##### Material shown
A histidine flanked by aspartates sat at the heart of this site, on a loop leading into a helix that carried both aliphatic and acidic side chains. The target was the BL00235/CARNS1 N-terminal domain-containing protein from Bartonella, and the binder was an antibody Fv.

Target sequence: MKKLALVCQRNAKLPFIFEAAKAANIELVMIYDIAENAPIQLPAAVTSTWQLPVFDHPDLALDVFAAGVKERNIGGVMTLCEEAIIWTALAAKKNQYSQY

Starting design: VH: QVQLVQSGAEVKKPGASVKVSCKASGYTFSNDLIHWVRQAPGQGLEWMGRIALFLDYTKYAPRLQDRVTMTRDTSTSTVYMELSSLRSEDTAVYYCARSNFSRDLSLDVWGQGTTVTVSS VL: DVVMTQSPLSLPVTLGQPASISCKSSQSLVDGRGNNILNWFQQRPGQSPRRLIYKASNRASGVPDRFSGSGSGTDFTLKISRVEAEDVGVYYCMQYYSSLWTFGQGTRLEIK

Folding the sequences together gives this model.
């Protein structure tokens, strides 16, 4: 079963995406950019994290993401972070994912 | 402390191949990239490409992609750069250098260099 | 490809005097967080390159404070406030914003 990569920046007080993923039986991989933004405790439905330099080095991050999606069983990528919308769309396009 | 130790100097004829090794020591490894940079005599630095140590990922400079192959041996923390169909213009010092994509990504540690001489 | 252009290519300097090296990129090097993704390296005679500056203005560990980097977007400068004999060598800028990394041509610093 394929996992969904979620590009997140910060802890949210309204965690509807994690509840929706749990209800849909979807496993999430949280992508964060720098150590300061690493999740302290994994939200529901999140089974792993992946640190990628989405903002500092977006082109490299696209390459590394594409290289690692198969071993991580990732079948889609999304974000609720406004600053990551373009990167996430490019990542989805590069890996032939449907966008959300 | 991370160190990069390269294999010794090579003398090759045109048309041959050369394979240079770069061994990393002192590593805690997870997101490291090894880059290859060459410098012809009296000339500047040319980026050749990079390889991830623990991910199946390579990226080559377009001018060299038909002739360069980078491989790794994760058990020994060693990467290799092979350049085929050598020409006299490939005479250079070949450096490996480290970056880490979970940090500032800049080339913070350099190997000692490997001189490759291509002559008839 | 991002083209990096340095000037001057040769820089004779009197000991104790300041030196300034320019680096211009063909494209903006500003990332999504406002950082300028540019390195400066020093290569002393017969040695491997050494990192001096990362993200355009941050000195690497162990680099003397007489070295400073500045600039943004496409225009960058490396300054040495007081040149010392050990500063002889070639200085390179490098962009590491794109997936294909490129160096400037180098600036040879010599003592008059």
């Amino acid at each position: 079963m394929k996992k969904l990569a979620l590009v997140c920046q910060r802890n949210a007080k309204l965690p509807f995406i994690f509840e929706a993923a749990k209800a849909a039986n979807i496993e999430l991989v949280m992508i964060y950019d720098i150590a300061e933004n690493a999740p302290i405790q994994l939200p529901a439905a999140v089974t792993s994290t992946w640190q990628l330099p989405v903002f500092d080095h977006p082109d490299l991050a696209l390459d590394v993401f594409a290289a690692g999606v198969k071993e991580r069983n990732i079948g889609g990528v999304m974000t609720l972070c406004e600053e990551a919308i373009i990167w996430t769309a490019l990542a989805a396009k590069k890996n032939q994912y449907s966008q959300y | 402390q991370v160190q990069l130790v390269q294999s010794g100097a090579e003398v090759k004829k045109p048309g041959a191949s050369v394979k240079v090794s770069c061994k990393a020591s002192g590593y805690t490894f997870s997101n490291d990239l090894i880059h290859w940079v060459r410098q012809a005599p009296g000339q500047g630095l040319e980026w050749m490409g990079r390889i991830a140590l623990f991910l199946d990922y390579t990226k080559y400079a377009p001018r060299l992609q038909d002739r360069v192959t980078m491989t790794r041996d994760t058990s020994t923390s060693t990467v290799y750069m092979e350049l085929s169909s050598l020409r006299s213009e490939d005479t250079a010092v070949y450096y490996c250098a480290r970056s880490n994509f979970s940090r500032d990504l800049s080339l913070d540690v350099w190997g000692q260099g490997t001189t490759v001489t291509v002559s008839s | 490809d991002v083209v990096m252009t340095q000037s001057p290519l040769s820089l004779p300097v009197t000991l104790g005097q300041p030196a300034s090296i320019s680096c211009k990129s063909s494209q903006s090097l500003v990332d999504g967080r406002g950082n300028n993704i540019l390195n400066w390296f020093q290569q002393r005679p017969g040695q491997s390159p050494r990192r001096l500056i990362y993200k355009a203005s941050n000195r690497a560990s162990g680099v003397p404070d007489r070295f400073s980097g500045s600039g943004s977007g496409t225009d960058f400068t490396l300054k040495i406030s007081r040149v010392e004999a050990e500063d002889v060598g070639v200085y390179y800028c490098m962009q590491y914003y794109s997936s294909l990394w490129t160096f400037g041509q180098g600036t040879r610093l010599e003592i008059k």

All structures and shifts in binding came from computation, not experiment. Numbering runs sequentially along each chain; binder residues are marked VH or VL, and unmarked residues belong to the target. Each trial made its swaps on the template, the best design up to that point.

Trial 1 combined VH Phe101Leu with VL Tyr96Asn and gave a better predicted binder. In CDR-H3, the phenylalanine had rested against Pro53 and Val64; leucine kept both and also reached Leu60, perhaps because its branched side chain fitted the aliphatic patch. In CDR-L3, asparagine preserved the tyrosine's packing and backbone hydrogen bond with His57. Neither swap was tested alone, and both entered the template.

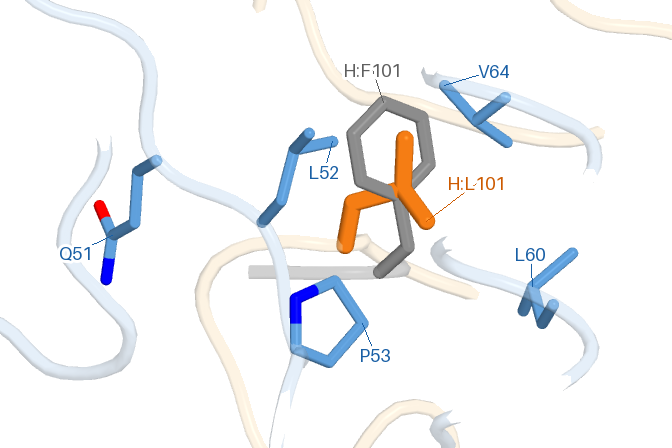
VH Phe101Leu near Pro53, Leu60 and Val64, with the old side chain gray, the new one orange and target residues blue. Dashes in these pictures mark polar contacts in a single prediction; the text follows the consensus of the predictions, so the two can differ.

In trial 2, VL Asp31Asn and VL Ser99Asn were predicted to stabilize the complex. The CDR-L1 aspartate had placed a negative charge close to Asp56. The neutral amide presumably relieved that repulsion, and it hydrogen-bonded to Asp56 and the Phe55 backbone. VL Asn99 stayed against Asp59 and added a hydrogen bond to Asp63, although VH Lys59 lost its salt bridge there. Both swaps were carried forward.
##########
##### Material shown
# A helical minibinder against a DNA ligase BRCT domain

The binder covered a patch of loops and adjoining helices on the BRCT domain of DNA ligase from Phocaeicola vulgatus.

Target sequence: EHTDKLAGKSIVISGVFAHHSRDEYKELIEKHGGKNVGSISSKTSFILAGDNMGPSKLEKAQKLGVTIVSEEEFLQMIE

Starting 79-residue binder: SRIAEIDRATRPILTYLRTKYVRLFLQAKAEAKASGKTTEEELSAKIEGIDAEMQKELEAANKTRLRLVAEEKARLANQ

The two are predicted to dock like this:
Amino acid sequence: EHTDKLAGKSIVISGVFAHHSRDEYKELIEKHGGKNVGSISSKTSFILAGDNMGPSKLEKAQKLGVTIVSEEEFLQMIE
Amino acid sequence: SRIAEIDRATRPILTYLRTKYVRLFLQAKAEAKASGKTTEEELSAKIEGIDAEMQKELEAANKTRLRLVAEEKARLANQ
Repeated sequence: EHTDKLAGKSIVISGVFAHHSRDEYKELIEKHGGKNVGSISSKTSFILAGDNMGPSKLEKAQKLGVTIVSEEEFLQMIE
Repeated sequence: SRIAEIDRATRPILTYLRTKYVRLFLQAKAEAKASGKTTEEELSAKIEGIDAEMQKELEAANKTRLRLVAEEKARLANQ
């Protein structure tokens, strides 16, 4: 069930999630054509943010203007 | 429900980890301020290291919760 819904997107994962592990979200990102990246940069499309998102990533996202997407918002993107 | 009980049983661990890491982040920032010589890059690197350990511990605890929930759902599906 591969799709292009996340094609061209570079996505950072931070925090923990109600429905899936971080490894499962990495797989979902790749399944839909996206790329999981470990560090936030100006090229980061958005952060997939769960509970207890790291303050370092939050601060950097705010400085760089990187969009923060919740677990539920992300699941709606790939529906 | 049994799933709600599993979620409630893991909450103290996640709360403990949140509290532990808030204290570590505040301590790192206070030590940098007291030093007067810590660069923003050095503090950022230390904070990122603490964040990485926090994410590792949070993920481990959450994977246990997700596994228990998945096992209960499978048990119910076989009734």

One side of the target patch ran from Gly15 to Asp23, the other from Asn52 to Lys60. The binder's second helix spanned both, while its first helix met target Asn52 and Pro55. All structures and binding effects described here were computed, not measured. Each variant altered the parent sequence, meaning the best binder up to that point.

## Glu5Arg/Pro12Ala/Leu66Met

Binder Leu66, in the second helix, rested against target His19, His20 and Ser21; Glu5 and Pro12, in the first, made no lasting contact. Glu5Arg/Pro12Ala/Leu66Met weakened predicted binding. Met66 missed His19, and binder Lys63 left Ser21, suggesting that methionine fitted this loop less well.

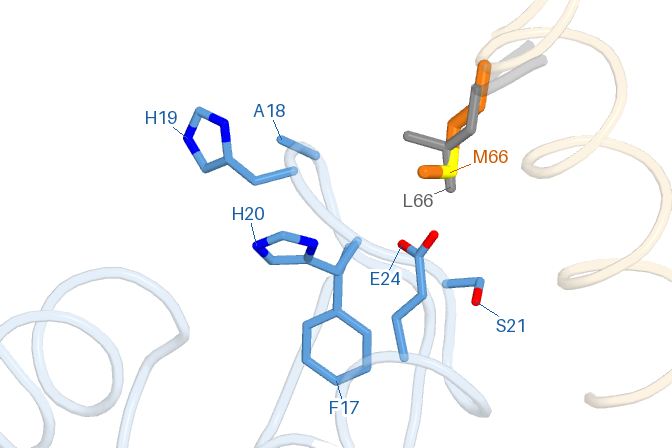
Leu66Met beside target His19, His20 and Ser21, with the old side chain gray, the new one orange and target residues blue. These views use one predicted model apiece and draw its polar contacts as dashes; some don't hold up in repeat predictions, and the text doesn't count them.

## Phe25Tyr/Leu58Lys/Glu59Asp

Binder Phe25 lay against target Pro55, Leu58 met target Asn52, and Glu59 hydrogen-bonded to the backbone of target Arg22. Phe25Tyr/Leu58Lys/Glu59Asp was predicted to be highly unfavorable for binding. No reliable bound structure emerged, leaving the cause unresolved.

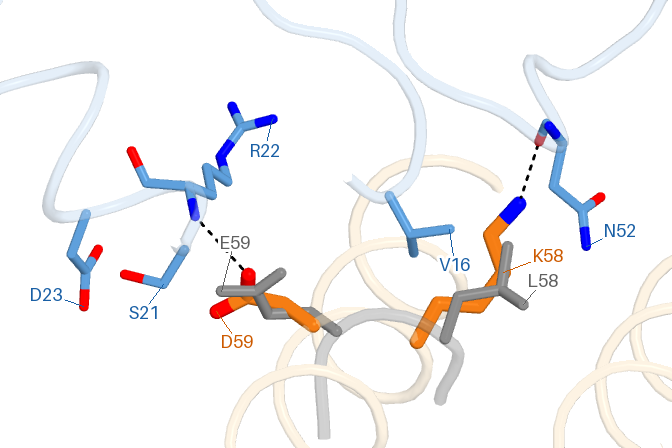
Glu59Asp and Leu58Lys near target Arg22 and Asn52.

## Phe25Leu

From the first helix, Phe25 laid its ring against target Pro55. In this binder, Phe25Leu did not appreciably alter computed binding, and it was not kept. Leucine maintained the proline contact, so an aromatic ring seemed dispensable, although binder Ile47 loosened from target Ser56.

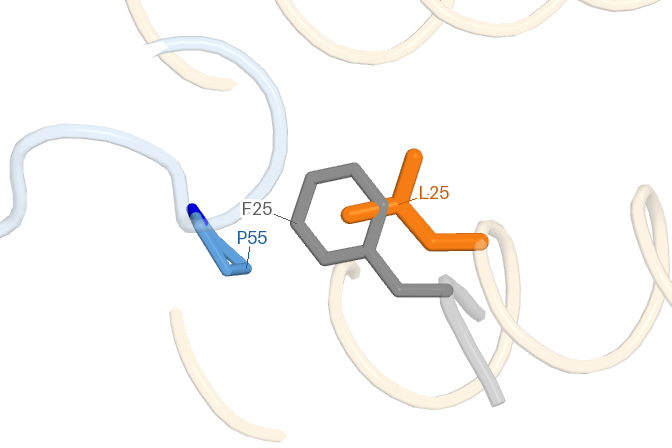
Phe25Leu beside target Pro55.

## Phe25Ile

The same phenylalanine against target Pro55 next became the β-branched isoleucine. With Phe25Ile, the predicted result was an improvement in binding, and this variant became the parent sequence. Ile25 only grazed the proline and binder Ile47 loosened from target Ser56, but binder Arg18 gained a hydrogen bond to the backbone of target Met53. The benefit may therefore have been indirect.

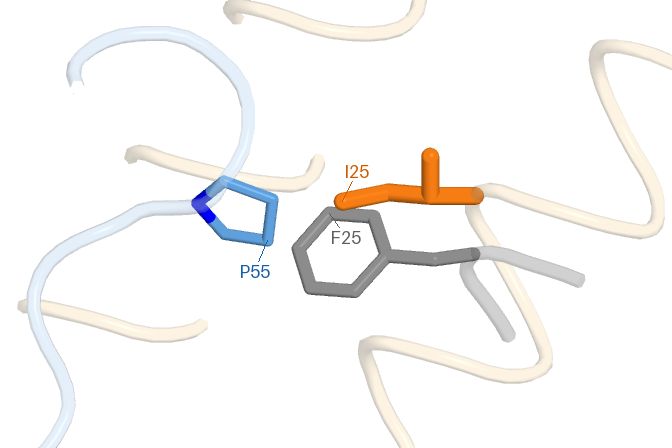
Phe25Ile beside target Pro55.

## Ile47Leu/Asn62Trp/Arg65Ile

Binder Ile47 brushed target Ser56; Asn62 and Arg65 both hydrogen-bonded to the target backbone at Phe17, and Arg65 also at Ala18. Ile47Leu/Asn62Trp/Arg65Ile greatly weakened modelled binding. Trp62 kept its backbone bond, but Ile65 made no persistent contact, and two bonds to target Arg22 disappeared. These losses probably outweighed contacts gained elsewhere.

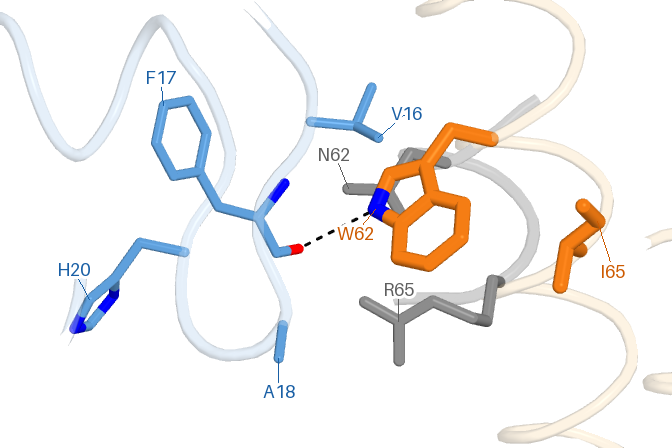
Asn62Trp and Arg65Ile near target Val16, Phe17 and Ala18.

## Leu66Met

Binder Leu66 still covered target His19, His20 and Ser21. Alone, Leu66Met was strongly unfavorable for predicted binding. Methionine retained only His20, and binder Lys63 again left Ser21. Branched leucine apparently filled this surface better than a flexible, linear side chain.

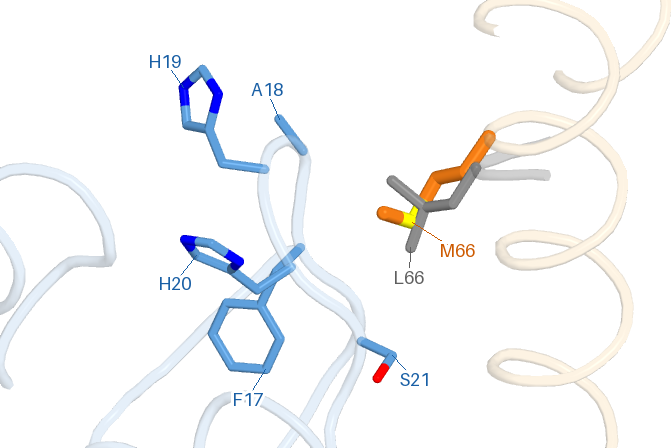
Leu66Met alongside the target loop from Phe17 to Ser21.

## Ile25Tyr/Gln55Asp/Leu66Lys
##########
**Your objective:** Repeat, exactly as they stand above, the lines from the line with "Leu66Met alongside the" to the line with "## Ile25Tyr/Gln55Asp/Leu66Lys", both lines included.

**Answer space:**
Leu66Met alongside the target loop from Phe17 to Ser21.

## Ile25Tyr/Gln55Asp/Leu66Lys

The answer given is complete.